Extracted data entries
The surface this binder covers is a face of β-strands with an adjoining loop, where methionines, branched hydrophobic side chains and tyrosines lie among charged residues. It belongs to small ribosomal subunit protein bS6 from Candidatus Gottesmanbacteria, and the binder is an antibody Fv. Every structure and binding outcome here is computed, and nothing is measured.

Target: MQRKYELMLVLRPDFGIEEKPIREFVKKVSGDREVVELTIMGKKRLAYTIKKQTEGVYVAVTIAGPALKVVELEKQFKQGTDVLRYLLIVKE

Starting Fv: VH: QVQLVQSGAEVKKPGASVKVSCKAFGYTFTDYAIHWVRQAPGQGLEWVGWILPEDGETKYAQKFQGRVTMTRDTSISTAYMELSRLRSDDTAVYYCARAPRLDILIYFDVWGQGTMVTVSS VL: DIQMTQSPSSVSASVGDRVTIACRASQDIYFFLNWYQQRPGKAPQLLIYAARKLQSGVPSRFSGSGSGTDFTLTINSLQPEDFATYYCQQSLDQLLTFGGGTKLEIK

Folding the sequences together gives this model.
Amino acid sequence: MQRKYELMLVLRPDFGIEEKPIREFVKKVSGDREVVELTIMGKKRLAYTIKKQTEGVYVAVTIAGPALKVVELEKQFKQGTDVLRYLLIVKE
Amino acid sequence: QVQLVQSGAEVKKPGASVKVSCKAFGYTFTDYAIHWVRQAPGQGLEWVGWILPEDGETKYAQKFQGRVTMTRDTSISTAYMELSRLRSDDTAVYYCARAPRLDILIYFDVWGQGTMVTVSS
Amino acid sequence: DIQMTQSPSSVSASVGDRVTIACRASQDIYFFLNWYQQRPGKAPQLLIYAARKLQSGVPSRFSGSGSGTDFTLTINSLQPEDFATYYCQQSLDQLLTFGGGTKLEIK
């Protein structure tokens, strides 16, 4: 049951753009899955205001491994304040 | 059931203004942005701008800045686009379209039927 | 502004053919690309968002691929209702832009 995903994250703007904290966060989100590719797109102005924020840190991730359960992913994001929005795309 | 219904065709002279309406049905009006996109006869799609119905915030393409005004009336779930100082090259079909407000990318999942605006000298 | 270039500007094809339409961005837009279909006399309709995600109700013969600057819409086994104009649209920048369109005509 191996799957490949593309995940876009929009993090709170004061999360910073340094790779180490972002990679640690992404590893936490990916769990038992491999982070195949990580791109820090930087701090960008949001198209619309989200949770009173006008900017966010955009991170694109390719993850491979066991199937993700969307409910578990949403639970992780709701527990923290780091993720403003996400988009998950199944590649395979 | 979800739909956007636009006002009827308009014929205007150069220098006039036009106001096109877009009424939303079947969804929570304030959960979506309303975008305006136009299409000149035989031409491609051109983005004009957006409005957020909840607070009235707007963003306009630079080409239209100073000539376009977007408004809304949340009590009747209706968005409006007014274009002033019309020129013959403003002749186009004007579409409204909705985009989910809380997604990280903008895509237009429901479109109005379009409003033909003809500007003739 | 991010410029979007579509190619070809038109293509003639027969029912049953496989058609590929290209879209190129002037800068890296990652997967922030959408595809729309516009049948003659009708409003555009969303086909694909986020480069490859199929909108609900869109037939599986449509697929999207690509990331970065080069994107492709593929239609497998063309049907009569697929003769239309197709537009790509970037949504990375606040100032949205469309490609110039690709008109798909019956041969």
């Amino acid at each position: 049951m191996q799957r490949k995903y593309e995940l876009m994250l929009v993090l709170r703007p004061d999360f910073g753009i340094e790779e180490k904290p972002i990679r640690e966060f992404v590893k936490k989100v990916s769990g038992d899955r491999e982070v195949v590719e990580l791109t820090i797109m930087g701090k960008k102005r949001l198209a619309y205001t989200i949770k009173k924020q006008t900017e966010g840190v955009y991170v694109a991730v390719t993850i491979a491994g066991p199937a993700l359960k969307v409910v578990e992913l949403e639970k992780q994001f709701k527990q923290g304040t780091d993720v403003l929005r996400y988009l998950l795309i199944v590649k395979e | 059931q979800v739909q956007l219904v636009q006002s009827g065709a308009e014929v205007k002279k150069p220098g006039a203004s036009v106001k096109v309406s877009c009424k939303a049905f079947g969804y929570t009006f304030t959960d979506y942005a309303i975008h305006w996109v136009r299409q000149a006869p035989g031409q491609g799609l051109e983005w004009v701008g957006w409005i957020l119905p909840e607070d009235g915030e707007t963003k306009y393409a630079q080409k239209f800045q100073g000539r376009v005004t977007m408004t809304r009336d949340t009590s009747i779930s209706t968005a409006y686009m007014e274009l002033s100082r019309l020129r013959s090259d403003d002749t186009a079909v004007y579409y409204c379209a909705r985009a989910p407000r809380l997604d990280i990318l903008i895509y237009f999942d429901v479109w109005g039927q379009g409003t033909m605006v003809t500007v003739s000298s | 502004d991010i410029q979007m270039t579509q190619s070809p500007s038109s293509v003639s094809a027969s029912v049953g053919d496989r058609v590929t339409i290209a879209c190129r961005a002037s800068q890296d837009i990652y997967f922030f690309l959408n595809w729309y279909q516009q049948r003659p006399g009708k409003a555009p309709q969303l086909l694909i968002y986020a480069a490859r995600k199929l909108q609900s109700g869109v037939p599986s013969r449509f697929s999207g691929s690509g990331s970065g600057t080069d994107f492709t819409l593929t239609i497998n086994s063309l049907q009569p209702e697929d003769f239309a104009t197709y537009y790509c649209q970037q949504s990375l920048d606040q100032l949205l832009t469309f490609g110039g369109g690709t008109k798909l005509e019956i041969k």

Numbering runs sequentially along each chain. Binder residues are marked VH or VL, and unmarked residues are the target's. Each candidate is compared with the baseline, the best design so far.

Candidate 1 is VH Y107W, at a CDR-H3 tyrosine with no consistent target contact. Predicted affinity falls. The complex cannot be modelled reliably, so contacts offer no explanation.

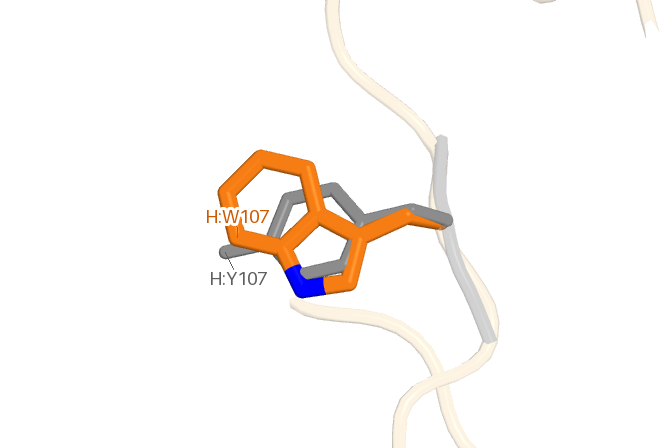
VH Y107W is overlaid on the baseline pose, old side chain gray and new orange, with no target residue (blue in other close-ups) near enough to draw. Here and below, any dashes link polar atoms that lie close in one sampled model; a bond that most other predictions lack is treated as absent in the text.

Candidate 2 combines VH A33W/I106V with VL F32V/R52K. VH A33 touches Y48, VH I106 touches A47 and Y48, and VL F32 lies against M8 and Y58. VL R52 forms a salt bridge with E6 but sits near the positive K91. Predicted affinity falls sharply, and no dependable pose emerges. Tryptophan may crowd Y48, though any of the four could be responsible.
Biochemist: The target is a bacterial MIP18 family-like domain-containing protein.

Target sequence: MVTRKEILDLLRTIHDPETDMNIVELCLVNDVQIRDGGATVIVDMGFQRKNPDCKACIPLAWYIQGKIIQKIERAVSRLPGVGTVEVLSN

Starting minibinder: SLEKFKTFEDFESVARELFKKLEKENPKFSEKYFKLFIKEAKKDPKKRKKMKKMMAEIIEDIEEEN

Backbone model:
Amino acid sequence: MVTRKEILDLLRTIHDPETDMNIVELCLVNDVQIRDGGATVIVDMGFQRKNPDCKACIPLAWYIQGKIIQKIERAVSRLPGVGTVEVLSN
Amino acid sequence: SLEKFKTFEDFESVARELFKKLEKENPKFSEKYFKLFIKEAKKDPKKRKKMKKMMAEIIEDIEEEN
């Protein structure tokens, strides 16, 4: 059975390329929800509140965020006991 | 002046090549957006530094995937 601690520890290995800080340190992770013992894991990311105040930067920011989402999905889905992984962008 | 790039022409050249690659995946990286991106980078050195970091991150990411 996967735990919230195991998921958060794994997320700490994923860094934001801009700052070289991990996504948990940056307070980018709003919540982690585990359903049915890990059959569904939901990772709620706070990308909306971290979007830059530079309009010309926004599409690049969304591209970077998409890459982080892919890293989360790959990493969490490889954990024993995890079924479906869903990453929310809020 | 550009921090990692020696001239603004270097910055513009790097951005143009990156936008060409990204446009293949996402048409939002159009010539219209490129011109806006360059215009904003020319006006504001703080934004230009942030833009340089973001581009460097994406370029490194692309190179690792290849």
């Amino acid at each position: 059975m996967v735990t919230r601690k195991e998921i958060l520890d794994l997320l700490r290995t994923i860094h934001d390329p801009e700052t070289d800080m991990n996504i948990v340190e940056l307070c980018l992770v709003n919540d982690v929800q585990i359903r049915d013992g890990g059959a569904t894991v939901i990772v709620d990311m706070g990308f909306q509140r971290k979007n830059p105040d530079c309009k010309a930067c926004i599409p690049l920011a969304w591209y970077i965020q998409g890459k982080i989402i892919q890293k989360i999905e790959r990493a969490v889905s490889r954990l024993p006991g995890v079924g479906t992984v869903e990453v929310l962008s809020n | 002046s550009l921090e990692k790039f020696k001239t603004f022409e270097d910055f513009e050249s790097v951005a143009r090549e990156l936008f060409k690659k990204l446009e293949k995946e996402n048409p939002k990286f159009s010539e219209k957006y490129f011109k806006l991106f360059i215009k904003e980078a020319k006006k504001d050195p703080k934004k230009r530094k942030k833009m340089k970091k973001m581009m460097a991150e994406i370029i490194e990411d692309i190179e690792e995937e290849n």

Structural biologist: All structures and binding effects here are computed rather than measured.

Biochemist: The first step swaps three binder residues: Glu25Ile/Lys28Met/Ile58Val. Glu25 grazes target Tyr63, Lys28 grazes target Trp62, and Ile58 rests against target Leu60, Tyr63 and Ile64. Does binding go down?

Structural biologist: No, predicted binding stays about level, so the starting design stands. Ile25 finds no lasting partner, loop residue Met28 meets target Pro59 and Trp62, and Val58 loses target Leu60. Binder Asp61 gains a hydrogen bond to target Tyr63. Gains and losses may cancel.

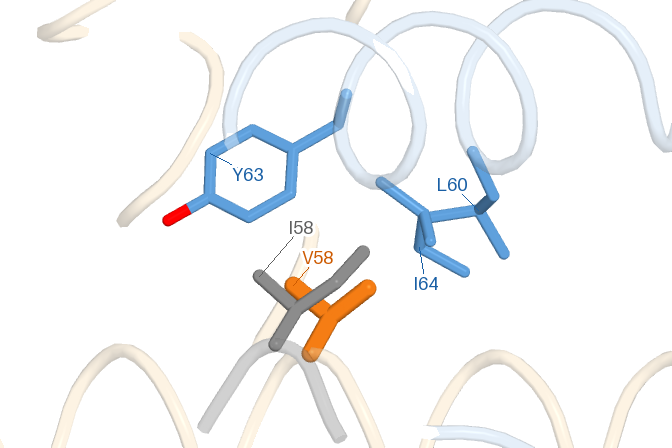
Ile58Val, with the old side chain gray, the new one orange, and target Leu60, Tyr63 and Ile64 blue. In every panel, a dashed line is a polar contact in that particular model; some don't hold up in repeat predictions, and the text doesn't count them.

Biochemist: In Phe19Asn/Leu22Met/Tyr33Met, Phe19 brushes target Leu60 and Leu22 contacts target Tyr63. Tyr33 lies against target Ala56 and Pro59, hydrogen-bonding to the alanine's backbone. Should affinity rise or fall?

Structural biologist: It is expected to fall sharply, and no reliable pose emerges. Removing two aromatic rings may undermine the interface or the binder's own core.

What is expected
Whenever a line of the data includes "MQRKYELMLVLRPDFGIEEKPIREFVKKVSGDREVVELTIMGKKRLAYTIKKQTEGVYVAVTIAGPALKVVELEKQFKQGTDVLRYLLIVKE", copy that line.

Problem solution
Target: MQRKYELMLVLRPDFGIEEKPIREFVKKVSGDREVVELTIMGKKRLAYTIKKQTEGVYVAVTIAGPALKVVELEKQFKQGTDVLRYLLIVKE
Amino acid sequence: MQRKYELMLVLRPDFGIEEKPIREFVKKVSGDREVVELTIMGKKRLAYTIKKQTEGVYVAVTIAGPALKVVELEKQFKQGTDVLRYLLIVKE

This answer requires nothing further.